▶ **Problem**
The line with "Trial 2 introduces" marks the first line to copy, and the line with "H:R32W alongside Lys61, Lys62, Ser63" marks the last. Transcribe that stretch of the data below exactly, without pictures.

Dataset items:
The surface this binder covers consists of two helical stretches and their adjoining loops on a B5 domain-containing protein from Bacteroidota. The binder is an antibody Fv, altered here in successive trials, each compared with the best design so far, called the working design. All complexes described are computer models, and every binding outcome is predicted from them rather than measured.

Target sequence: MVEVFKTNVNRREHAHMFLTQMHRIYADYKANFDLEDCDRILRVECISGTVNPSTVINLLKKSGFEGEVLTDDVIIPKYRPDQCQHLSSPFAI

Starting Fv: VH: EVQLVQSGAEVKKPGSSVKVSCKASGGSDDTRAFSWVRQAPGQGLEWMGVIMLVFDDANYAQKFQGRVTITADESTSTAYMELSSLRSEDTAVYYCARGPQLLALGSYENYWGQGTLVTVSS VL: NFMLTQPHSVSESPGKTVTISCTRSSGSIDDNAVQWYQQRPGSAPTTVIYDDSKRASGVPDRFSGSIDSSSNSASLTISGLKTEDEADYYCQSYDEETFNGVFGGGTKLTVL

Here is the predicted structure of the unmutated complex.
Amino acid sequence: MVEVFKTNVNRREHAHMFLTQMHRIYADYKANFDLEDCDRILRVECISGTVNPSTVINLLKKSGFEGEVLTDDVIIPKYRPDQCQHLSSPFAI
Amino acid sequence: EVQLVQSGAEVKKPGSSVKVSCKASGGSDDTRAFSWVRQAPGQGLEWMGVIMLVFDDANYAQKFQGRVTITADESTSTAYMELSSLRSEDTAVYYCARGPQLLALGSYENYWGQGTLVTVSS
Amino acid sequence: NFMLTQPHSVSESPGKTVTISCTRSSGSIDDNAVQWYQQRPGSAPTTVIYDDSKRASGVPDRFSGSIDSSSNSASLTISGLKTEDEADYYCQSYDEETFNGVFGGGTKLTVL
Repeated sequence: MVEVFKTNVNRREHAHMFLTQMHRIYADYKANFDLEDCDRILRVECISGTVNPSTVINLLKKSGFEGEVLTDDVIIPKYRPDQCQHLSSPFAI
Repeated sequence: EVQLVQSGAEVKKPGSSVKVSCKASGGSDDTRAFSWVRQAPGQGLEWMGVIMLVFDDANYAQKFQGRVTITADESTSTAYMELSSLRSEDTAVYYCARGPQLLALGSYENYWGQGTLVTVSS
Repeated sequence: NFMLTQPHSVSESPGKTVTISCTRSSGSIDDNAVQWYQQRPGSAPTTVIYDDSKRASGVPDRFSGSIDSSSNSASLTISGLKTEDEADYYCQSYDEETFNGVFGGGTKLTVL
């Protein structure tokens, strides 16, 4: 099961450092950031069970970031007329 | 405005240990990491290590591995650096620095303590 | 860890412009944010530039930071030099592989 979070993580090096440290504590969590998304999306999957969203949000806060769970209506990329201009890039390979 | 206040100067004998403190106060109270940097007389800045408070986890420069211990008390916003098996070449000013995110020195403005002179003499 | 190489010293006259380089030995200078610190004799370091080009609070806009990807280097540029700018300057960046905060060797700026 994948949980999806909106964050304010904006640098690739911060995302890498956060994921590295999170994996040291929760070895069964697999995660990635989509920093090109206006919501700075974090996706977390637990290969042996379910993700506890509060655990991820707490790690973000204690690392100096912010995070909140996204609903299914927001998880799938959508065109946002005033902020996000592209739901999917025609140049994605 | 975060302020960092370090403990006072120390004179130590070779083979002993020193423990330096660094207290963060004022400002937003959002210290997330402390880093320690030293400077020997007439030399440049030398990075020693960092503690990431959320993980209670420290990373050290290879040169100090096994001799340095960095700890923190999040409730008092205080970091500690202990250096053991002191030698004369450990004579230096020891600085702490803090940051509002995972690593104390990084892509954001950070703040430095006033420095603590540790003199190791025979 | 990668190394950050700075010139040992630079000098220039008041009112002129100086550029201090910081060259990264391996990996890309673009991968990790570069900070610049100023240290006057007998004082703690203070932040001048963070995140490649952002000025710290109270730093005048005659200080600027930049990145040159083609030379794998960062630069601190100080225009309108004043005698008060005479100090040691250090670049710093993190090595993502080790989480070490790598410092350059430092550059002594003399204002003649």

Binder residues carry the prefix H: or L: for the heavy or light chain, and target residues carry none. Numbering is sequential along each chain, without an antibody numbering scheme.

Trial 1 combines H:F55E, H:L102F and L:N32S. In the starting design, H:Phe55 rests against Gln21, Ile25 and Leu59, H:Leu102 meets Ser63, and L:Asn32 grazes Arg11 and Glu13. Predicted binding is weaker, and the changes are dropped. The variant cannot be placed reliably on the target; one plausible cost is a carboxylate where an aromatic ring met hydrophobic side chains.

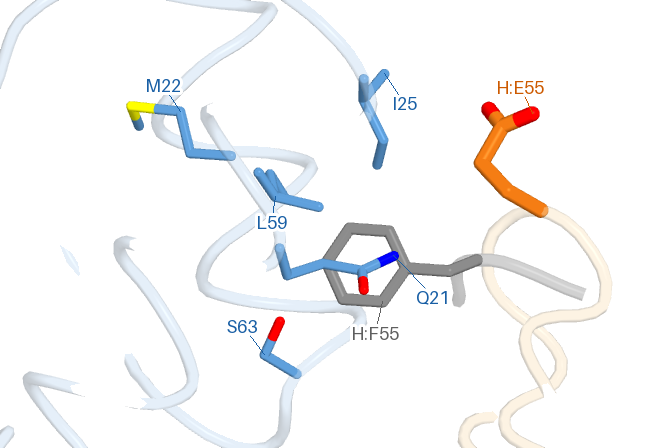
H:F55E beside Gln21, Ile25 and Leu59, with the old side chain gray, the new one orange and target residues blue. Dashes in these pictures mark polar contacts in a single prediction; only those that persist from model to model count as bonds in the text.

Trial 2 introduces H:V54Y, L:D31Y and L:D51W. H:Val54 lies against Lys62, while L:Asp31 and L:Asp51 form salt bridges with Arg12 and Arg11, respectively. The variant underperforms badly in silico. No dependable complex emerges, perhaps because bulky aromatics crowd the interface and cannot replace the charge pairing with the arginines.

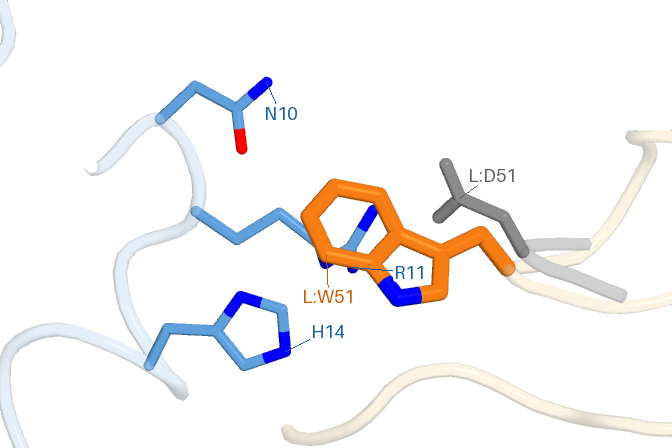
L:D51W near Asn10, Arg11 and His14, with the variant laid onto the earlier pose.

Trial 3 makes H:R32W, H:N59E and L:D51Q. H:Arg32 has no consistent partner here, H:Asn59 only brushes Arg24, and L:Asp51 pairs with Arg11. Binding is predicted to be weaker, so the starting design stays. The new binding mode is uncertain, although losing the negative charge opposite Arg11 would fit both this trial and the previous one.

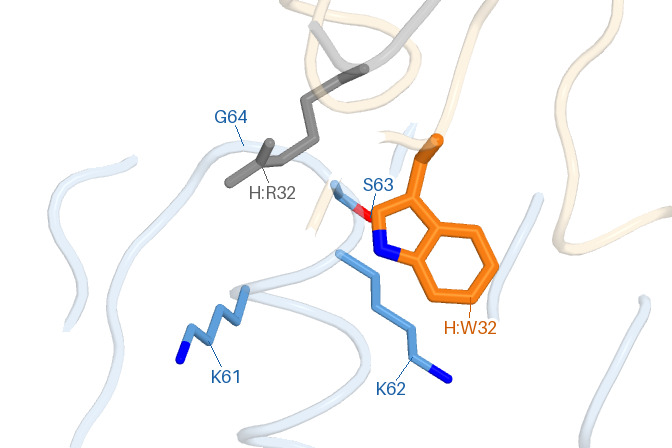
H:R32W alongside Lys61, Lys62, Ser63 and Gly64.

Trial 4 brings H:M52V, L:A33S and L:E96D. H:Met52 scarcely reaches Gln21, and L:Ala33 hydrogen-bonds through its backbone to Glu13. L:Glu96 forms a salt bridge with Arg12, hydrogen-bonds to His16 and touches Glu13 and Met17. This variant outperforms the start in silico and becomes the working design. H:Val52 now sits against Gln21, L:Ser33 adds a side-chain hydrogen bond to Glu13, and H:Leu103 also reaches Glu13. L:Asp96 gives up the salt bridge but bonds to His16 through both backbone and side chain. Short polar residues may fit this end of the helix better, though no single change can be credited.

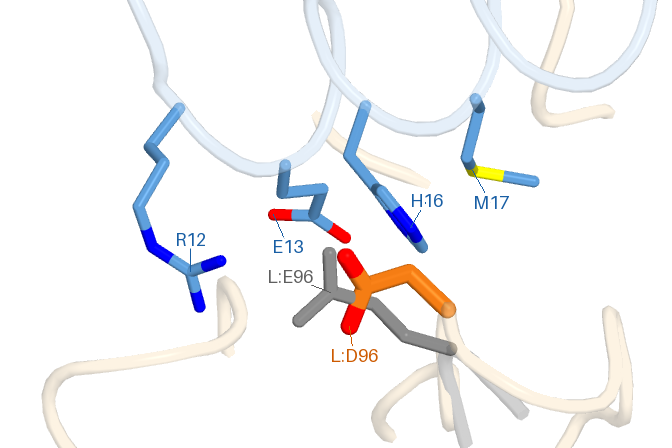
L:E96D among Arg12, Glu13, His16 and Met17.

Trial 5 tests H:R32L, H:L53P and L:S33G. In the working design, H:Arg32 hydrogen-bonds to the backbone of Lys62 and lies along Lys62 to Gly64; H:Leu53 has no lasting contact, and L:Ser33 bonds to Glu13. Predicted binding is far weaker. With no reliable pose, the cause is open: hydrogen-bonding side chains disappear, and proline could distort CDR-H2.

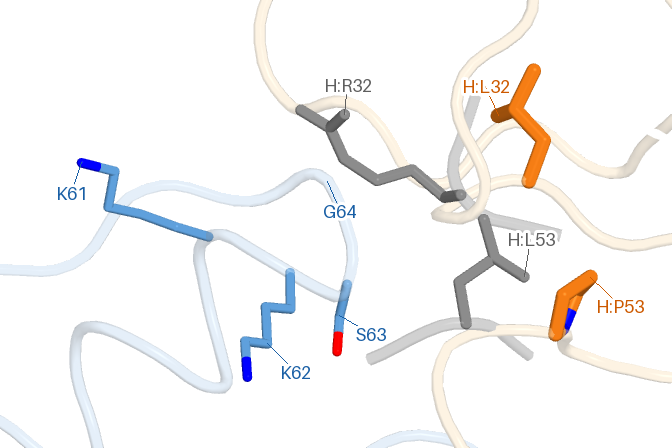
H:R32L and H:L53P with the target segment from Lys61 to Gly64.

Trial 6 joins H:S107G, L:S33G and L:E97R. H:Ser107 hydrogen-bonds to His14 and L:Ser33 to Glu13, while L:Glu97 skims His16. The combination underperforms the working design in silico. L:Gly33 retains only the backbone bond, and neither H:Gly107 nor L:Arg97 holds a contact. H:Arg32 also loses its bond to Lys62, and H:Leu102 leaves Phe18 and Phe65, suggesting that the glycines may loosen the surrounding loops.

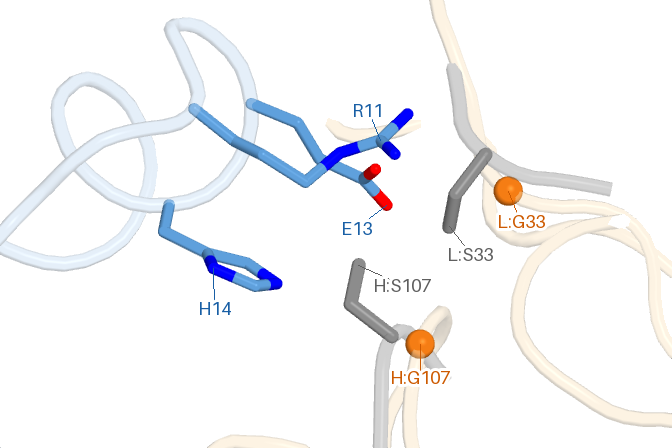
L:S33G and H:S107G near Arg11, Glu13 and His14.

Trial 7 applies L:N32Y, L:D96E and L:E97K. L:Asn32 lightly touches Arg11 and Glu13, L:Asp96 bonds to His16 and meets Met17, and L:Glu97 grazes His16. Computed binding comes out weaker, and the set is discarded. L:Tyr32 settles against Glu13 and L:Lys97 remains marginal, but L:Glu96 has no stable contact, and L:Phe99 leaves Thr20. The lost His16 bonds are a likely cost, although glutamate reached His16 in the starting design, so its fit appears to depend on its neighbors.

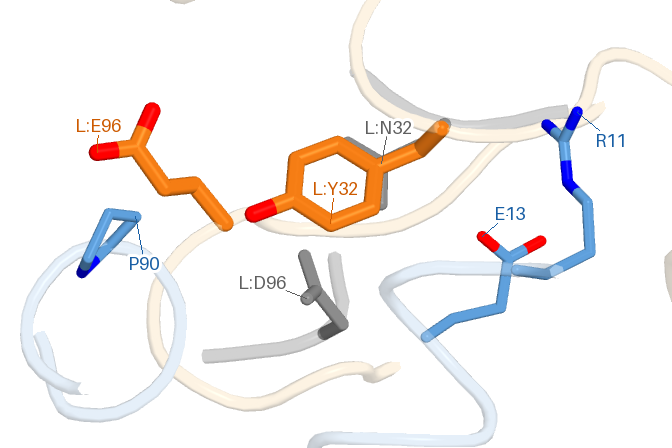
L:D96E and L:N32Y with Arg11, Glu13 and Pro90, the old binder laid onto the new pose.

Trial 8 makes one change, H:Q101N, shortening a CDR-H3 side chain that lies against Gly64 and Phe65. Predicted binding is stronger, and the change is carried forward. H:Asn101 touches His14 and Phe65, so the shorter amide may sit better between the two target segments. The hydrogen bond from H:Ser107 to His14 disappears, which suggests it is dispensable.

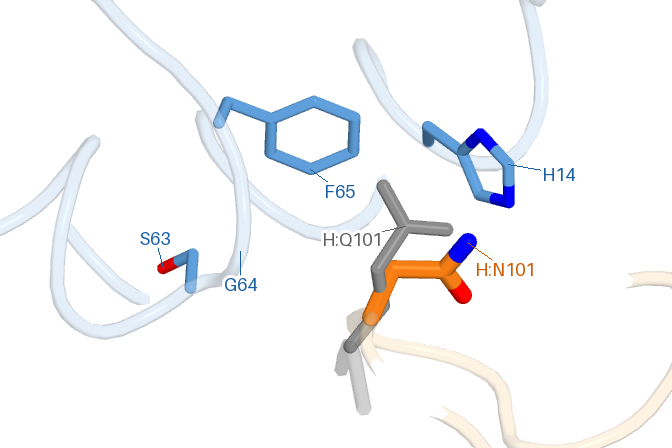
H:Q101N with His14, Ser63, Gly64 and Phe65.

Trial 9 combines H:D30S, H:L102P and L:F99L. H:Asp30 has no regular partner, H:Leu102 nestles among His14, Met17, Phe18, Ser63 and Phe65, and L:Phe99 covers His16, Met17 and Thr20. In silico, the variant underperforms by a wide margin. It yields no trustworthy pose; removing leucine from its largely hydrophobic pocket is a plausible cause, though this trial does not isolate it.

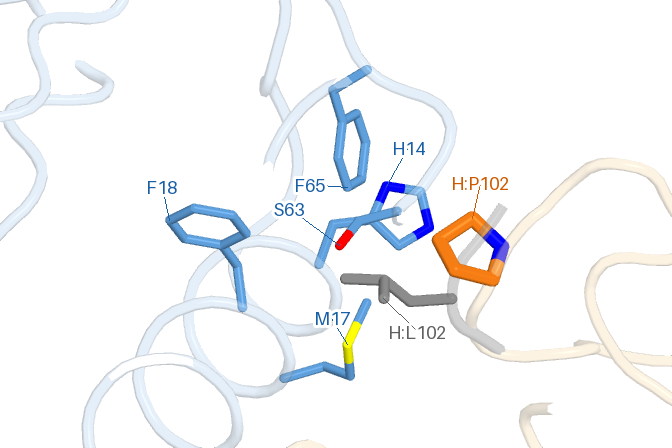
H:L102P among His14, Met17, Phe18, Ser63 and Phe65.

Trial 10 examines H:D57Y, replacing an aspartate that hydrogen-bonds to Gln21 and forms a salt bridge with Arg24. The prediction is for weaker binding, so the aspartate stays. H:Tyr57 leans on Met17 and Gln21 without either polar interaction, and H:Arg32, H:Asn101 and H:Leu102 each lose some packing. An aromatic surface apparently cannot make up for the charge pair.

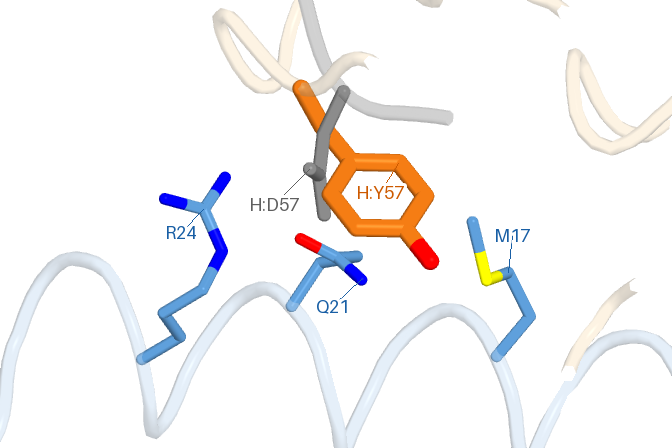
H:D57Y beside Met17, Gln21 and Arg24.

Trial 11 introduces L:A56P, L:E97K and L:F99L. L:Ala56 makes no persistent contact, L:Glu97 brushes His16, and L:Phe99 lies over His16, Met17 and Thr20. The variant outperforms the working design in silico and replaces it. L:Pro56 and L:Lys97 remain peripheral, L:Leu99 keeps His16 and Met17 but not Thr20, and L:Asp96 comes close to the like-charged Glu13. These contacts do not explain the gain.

▶ **Answer to the problem**
Trial 2 introduces H:V54Y, L:D31Y and L:D51W. H:Val54 lies against Lys62, while L:Asp31 and L:Asp51 form salt bridges with Arg12 and Arg11, respectively. The variant underperforms badly in silico. No dependable complex emerges, perhaps because bulky aromatics crowd the interface and cannot replace the charge pairing with the arginines.

L:D51W near Asn10, Arg11 and His14, with the variant laid onto the earlier pose.

Trial 3 makes H:R32W, H:N59E and L:D51Q. H:Arg32 has no consistent partner here, H:Asn59 only brushes Arg24, and L:Asp51 pairs with Arg11. Binding is predicted to be weaker, so the starting design stays. The new binding mode is uncertain, although losing the negative charge opposite Arg11 would fit both this trial and the previous one.

H:R32W alongside Lys61, Lys62, Ser63 and Gly64.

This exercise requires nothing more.